Intel Corp may chop the price of the Pentium 4 processor in April and May by a total of as much as 57 percent, as the biggest chipmaker brings its fastest products to cheaper computers, an analyst said.
Intel is planning two rounds of price cuts that will reduce prices by a combined 12 percent to 57 percent, with the steepest moves at the high end of the lineup, Robertson Stephens Inc analyst Eric Rothdeutsch said.
The chipmaker introduced the Pentium 4 in November 2000. The Santa Clara, California-based company is now trying to bolster the appeal of the 2GHz and faster models for business applications, Rothdeutsch said. If demand remains strong, prices could level off and only "minor cuts" would be needed for the remainder of the year, he said.
"Intel is trying to drive their fastest products into the mainstream commercial desktop," Rothdeutsch said.
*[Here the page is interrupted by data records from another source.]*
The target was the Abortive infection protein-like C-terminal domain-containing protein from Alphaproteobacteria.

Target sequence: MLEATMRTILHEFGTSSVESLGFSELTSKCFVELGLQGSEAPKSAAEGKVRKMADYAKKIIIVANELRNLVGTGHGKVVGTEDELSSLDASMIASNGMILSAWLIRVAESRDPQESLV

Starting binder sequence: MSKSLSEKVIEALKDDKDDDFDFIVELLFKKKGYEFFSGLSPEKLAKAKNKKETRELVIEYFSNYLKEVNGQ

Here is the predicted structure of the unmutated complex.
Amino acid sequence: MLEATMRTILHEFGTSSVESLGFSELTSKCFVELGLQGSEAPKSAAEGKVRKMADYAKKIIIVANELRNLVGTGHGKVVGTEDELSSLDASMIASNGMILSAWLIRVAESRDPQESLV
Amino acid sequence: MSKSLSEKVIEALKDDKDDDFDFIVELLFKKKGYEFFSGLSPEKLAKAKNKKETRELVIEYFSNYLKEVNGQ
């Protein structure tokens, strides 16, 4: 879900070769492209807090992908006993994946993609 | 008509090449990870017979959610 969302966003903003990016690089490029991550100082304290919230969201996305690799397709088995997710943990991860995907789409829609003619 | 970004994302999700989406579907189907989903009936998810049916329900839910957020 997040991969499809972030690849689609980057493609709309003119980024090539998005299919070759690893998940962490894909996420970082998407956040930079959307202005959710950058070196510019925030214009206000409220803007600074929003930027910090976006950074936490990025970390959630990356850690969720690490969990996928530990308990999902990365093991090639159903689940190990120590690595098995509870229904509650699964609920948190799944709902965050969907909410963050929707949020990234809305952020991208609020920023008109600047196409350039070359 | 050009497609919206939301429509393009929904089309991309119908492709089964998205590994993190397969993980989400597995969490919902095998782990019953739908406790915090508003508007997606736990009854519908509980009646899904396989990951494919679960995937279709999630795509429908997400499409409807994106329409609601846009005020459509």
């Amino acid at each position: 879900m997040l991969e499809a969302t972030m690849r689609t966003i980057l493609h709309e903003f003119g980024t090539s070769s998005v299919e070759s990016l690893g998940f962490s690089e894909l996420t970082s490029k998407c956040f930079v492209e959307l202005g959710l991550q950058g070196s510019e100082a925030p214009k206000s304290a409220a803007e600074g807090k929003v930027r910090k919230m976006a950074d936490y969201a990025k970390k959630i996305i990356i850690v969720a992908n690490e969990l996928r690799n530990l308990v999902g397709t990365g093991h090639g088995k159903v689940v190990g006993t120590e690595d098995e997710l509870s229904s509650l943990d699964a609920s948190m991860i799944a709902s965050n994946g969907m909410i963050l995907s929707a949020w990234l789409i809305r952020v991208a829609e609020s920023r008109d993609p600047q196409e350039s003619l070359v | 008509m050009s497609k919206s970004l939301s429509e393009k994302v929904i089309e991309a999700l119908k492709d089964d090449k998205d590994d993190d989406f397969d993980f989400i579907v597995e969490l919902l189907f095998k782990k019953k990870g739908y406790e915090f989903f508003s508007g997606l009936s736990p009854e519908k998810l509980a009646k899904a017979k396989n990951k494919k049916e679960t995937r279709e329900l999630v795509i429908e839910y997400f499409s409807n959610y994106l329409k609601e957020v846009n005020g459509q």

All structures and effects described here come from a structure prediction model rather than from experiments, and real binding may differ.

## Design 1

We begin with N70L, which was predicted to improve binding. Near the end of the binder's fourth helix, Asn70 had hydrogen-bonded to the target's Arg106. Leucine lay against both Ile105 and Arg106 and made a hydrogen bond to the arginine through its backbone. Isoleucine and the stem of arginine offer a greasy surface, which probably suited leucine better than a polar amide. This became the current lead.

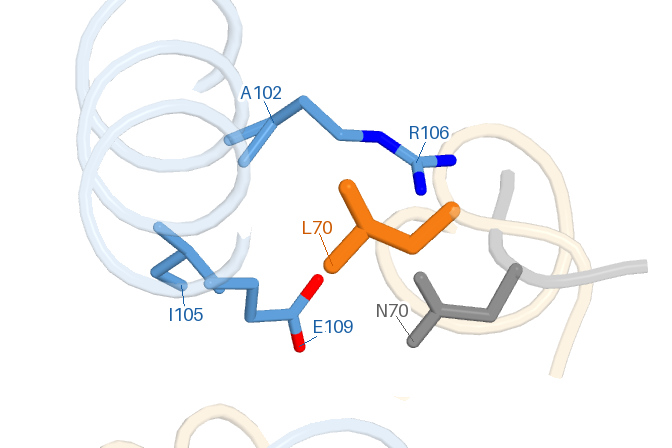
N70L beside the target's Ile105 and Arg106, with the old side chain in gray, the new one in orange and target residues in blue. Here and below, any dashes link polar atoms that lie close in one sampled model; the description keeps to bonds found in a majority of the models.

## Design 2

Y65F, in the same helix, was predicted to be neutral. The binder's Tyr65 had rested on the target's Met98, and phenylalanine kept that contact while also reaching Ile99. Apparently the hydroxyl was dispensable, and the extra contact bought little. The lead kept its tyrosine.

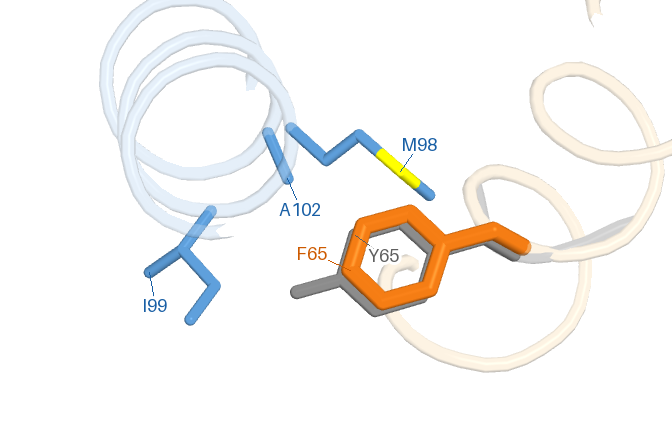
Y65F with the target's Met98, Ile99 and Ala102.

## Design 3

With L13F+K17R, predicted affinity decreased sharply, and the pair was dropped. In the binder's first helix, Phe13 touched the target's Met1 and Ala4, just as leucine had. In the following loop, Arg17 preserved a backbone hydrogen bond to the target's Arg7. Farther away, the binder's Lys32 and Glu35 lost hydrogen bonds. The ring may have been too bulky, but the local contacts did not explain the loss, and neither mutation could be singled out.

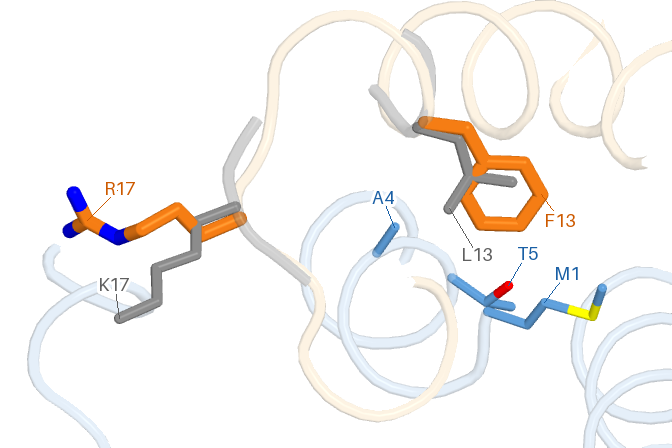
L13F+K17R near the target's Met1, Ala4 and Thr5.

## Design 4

He rates Intel shares "market perform" and doesn't own the stock personally.
Chip prices have declined over the past year, as slow economic growth hurt computer sales and Intel replaced the older Pentium III lineup with the Pentium 4. The cost of a 1.5-GHz Pentium 4 -- which debuted at US$819 -- has dropped 84 percent to US$133.
Salomon Smith Barney analyst Jonathan Joseph also expects cuts. He predicted in a note to clients some lower laptop-chip prices in March and then desktop-computer reductions in April. He didn't give specific figures.
Rothdeutsch said Intel will start selling a 3-GHz Pentium 4 in the first quarter of next year.
Intel will offer 1.7-GHz to 2- GHz Celeron chips for inexpensive systems by year end, he said.